*Work order*: Make an exact copy of each entry, leaving out every picture.

***** Source data *****

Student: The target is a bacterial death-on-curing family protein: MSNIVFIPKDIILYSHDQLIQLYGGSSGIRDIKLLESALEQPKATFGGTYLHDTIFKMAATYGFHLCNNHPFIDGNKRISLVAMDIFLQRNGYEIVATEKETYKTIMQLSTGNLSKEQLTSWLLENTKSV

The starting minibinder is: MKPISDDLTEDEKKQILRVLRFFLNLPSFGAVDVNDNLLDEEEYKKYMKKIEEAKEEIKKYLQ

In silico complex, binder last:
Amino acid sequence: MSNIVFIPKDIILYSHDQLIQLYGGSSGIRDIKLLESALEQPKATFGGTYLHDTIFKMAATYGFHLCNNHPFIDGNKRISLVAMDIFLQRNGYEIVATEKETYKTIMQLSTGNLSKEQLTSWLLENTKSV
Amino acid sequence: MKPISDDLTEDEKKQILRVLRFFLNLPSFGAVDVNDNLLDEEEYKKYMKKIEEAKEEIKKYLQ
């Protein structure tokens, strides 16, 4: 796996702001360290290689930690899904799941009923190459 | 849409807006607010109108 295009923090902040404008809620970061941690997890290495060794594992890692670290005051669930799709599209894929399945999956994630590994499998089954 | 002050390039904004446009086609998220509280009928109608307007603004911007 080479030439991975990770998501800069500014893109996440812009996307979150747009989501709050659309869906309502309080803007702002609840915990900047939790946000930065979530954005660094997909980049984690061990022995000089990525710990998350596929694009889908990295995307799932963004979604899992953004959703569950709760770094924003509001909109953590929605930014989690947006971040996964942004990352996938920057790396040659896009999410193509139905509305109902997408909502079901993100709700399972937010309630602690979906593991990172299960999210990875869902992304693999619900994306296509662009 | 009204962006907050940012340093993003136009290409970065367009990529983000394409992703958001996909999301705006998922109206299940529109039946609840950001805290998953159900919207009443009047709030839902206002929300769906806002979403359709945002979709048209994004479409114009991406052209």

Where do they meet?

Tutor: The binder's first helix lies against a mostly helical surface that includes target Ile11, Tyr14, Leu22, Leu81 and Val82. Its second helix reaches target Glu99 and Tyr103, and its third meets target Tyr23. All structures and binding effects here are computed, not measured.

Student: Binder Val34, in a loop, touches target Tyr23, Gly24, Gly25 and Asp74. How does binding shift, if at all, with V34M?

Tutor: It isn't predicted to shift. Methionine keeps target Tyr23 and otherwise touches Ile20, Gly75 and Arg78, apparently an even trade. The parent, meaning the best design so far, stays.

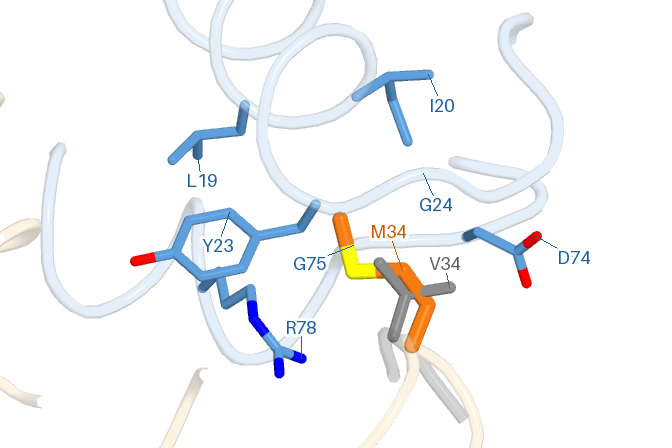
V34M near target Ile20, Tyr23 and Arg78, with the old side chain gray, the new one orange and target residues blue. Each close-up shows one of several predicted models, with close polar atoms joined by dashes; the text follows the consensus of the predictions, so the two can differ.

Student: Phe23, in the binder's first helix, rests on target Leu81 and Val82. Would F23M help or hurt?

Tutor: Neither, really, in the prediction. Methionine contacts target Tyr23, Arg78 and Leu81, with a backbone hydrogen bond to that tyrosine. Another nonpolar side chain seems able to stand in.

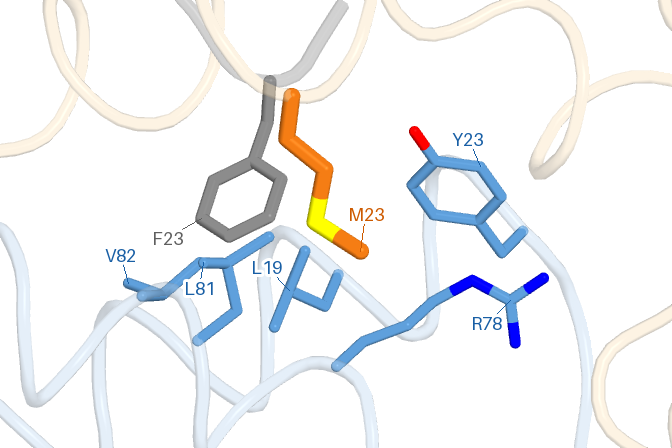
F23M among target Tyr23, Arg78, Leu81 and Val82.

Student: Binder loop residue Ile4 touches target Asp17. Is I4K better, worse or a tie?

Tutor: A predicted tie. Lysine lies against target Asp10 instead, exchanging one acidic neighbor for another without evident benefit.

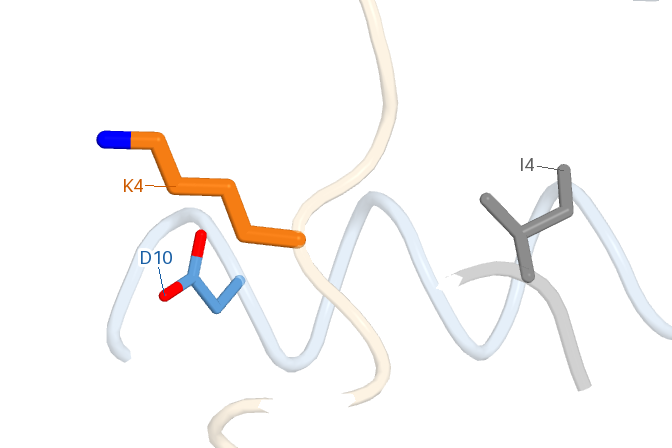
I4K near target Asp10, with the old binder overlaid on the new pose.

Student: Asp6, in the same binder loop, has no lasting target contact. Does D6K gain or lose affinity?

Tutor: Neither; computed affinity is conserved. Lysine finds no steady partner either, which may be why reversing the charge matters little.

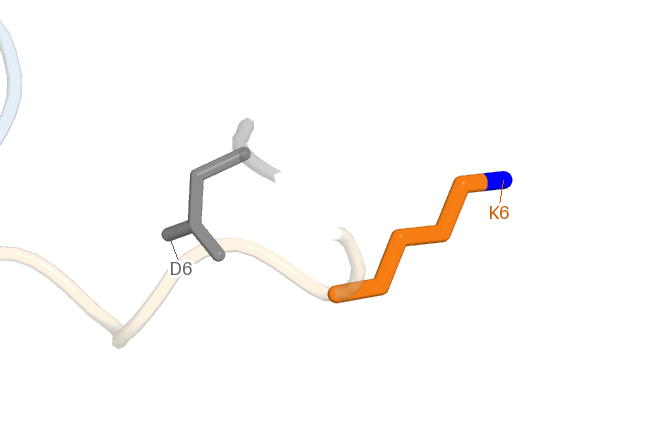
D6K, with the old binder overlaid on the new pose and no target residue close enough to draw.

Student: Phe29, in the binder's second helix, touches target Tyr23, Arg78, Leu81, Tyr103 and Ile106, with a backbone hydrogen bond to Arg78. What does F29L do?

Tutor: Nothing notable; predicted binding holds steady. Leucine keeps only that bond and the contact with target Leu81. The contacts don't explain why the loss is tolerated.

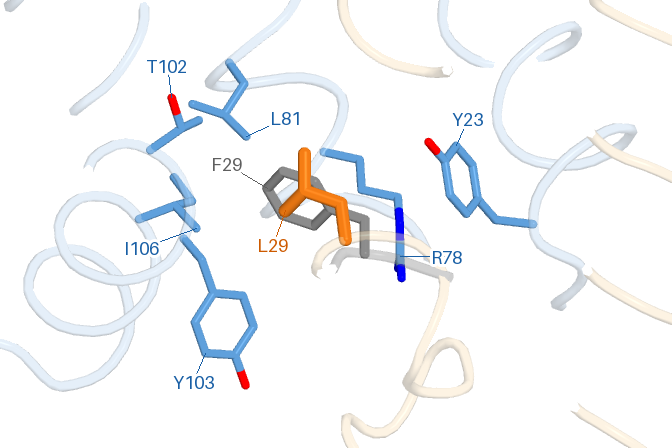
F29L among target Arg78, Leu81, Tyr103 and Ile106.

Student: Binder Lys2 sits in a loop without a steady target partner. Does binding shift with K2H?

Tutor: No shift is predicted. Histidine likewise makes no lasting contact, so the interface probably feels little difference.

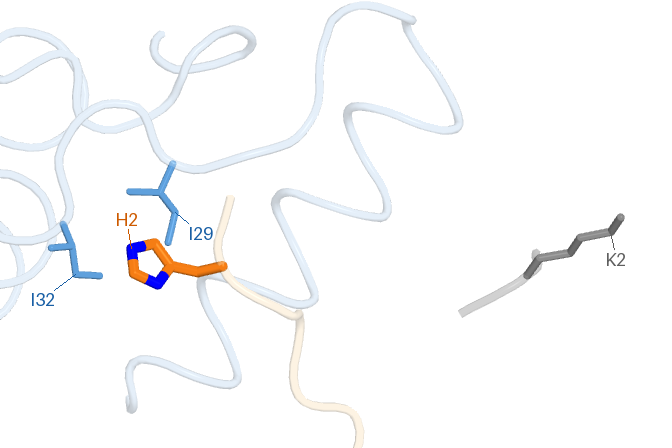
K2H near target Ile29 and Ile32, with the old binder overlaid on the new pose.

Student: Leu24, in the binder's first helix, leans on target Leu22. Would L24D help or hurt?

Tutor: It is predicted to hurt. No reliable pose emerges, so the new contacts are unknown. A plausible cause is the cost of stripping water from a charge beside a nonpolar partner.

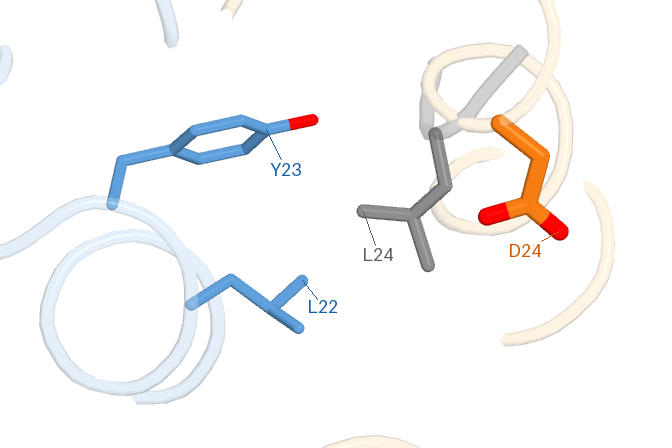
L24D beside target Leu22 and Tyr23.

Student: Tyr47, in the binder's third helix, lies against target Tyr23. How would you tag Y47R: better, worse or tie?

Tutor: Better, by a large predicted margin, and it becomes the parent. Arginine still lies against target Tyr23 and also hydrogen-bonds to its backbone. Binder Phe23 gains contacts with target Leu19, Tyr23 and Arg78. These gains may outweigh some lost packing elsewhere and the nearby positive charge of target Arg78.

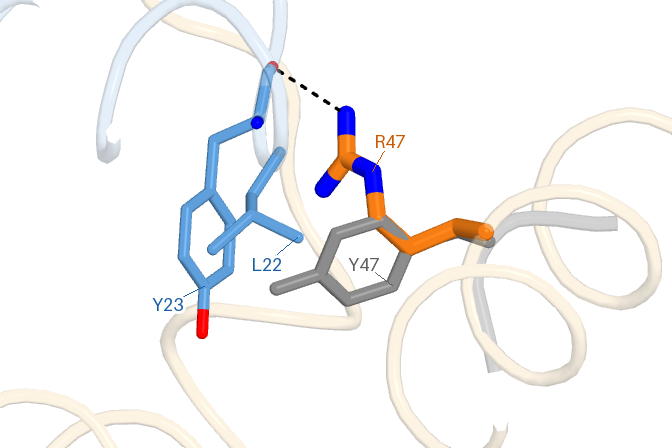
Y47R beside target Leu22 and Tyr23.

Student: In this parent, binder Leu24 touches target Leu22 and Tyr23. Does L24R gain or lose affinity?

*****

*Response for this exercise*:
Student: The target is a bacterial death-on-curing family protein: MSNIVFIPKDIILYSHDQLIQLYGGSSGIRDIKLLESALEQPKATFGGTYLHDTIFKMAATYGFHLCNNHPFIDGNKRISLVAMDIFLQRNGYEIVATEKETYKTIMQLSTGNLSKEQLTSWLLENTKSV

The starting minibinder is: MKPISDDLTEDEKKQILRVLRFFLNLPSFGAVDVNDNLLDEEEYKKYMKKIEEAKEEIKKYLQ

In silico complex, binder last:
Amino acid sequence: MSNIVFIPKDIILYSHDQLIQLYGGSSGIRDIKLLESALEQPKATFGGTYLHDTIFKMAATYGFHLCNNHPFIDGNKRISLVAMDIFLQRNGYEIVATEKETYKTIMQLSTGNLSKEQLTSWLLENTKSV
Amino acid sequence: MKPISDDLTEDEKKQILRVLRFFLNLPSFGAVDVNDNLLDEEEYKKYMKKIEEAKEEIKKYLQ
């Protein structure tokens, strides 16, 4: 796996702001360290290689930690899904799941009923190459 | 849409807006607010109108 295009923090902040404008809620970061941690997890290495060794594992890692670290005051669930799709599209894929399945999956994630590994499998089954 | 002050390039904004446009086609998220509280009928109608307007603004911007 080479030439991975990770998501800069500014893109996440812009996307979150747009989501709050659309869906309502309080803007702002609840915990900047939790946000930065979530954005660094997909980049984690061990022995000089990525710990998350596929694009889908990295995307799932963004979604899992953004959703569950709760770094924003509001909109953590929605930014989690947006971040996964942004990352996938920057790396040659896009999410193509139905509305109902997408909502079901993100709700399972937010309630602690979906593991990172299960999210990875869902992304693999619900994306296509662009 | 009204962006907050940012340093993003136009290409970065367009990529983000394409992703958001996909999301705006998922109206299940529109039946609840950001805290998953159900919207009443009047709030839902206002929300769906806002979403359709945002979709048209994004479409114009991406052209």

Where do they meet?

Tutor: The binder's first helix lies against a mostly helical surface that includes target Ile11, Tyr14, Leu22, Leu81 and Val82. Its second helix reaches target Glu99 and Tyr103, and its third meets target Tyr23. All structures and binding effects here are computed, not measured.

Student: Binder Val34, in a loop, touches target Tyr23, Gly24, Gly25 and Asp74. How does binding shift, if at all, with V34M?

Tutor: It isn't predicted to shift. Methionine keeps target Tyr23 and otherwise touches Ile20, Gly75 and Arg78, apparently an even trade. The parent, meaning the best design so far, stays.

V34M near target Ile20, Tyr23 and Arg78, with the old side chain gray, the new one orange and target residues blue. Each close-up shows one of several predicted models, with close polar atoms joined by dashes; the text follows the consensus of the predictions, so the two can differ.

Student: Phe23, in the binder's first helix, rests on target Leu81 and Val82. Would F23M help or hurt?

Tutor: Neither, really, in the prediction. Methionine contacts target Tyr23, Arg78 and Leu81, with a backbone hydrogen bond to that tyrosine. Another nonpolar side chain seems able to stand in.

F23M among target Tyr23, Arg78, Leu81 and Val82.

Student: Binder loop residue Ile4 touches target Asp17. Is I4K better, worse or a tie?

Tutor: A predicted tie. Lysine lies against target Asp10 instead, exchanging one acidic neighbor for another without evident benefit.

I4K near target Asp10, with the old binder overlaid on the new pose.

Student: Asp6, in the same binder loop, has no lasting target contact. Does D6K gain or lose affinity?

Tutor: Neither; computed affinity is conserved. Lysine finds no steady partner either, which may be why reversing the charge matters little.

D6K, with the old binder overlaid on the new pose and no target residue close enough to draw.

Student: Phe29, in the binder's second helix, touches target Tyr23, Arg78, Leu81, Tyr103 and Ile106, with a backbone hydrogen bond to Arg78. What does F29L do?

Tutor: Nothing notable; predicted binding holds steady. Leucine keeps only that bond and the contact with target Leu81. The contacts don't explain why the loss is tolerated.

F29L among target Arg78, Leu81, Tyr103 and Ile106.

Student: Binder Lys2 sits in a loop without a steady target partner. Does binding shift with K2H?

Tutor: No shift is predicted. Histidine likewise makes no lasting contact, so the interface probably feels little difference.

K2H near target Ile29 and Ile32, with the old binder overlaid on the new pose.

Student: Leu24, in the binder's first helix, leans on target Leu22. Would L24D help or hurt?

Tutor: It is predicted to hurt. No reliable pose emerges, so the new contacts are unknown. A plausible cause is the cost of stripping water from a charge beside a nonpolar partner.

L24D beside target Leu22 and Tyr23.

Student: Tyr47, in the binder's third helix, lies against target Tyr23. How would you tag Y47R: better, worse or tie?

Tutor: Better, by a large predicted margin, and it becomes the parent. Arginine still lies against target Tyr23 and also hydrogen-bonds to its backbone. Binder Phe23 gains contacts with target Leu19, Tyr23 and Arg78. These gains may outweigh some lost packing elsewhere and the nearby positive charge of target Arg78.

Y47R beside target Leu22 and Tyr23.

Student: In this parent, binder Leu24 touches target Leu22 and Tyr23. Does L24R gain or lose affinity?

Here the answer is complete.